# ENTRIES SUPPLIED
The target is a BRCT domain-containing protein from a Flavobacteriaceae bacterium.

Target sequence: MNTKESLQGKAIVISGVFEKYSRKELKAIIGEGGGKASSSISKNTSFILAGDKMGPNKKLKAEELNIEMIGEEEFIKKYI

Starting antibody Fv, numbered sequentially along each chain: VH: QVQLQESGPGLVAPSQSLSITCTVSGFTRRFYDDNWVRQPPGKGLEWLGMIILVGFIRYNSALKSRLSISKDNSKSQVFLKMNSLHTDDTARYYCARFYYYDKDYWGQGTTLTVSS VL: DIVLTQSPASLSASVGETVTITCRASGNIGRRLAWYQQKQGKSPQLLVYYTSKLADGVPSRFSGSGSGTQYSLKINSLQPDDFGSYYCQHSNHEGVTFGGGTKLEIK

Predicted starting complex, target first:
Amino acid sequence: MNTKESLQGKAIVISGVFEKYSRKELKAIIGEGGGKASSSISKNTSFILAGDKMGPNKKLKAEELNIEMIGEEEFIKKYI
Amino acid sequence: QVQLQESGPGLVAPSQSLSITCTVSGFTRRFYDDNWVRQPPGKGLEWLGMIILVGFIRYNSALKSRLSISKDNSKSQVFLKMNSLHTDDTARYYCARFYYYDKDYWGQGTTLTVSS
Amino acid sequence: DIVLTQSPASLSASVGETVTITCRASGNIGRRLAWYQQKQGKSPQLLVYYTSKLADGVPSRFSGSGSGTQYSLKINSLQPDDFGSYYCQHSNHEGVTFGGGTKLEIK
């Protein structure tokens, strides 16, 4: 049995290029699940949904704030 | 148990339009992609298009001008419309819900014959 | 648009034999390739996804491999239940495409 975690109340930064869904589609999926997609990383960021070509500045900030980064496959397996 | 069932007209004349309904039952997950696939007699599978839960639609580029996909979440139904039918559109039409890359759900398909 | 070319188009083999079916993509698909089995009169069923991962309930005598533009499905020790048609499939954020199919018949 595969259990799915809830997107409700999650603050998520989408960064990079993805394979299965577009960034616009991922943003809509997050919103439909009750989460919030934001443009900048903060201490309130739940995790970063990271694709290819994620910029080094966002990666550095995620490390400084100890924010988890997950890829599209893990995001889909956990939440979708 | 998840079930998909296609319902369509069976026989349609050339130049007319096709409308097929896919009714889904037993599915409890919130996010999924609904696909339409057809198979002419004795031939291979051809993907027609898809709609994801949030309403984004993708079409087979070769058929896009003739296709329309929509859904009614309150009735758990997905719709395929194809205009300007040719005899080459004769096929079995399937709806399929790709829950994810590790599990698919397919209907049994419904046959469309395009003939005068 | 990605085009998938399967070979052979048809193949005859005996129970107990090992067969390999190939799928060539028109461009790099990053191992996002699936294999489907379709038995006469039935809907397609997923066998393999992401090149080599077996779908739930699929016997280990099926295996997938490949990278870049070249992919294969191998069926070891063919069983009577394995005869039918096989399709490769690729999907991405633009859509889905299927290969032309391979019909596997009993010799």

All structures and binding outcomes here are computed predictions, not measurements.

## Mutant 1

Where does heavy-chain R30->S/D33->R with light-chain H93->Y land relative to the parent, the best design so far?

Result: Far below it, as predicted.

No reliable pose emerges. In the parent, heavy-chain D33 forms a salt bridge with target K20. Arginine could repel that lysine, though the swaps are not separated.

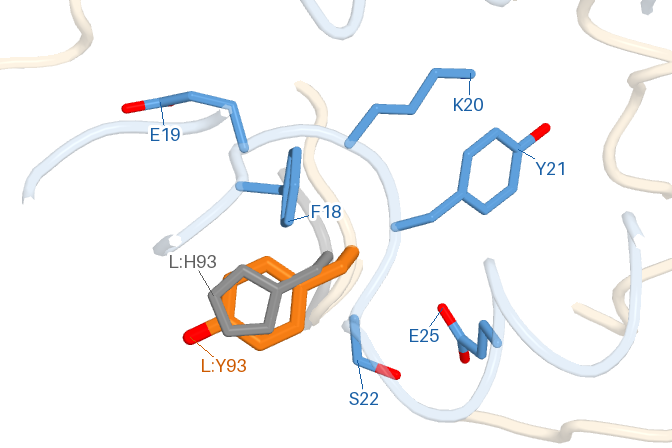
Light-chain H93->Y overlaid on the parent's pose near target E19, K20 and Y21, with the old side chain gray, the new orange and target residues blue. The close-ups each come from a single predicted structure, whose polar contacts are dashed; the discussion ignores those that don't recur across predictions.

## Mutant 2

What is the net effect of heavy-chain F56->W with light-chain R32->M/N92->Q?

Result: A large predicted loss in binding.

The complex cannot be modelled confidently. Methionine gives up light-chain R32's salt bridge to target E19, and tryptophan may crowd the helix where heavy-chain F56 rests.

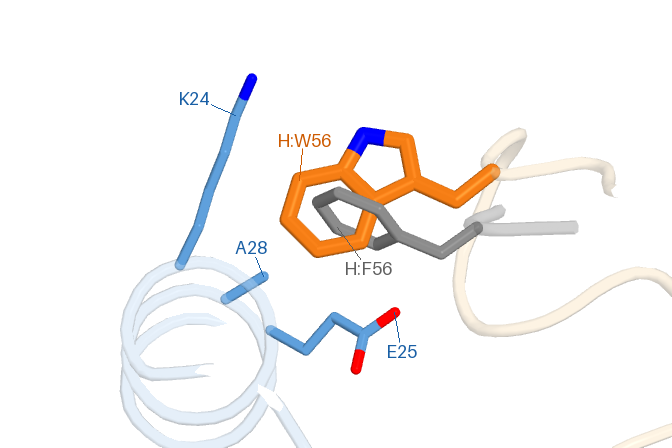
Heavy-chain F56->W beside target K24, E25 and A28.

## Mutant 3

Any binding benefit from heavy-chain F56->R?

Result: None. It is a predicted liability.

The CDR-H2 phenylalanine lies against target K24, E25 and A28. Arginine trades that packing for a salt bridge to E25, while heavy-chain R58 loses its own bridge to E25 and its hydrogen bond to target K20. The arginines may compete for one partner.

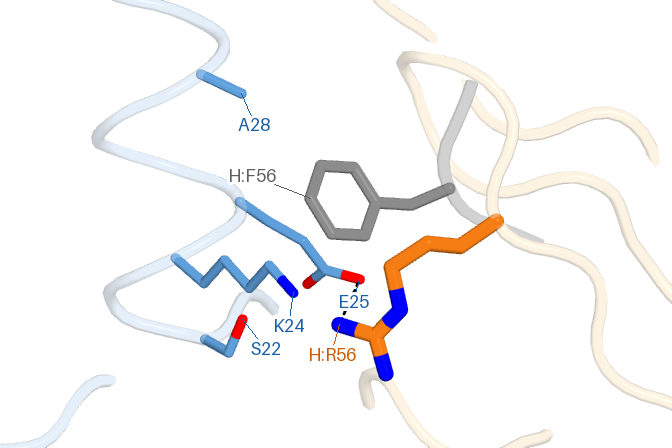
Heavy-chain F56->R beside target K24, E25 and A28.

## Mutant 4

# WHAT YOU ARE ASKED TO DO
Reproduce word for word the material above, beginning with the line that contains "All structures and" and ending with the line that contains "No reliable pose".

# ANSWER SPACE
All structures and binding outcomes here are computed predictions, not measurements.

## Mutant 1

Where does heavy-chain R30->S/D33->R with light-chain H93->Y land relative to the parent, the best design so far?

Result: Far below it, as predicted.

No reliable pose emerges. In the parent, heavy-chain D33 forms a salt bridge with target K20. Arginine could repel that lysine, though the swaps are not separated.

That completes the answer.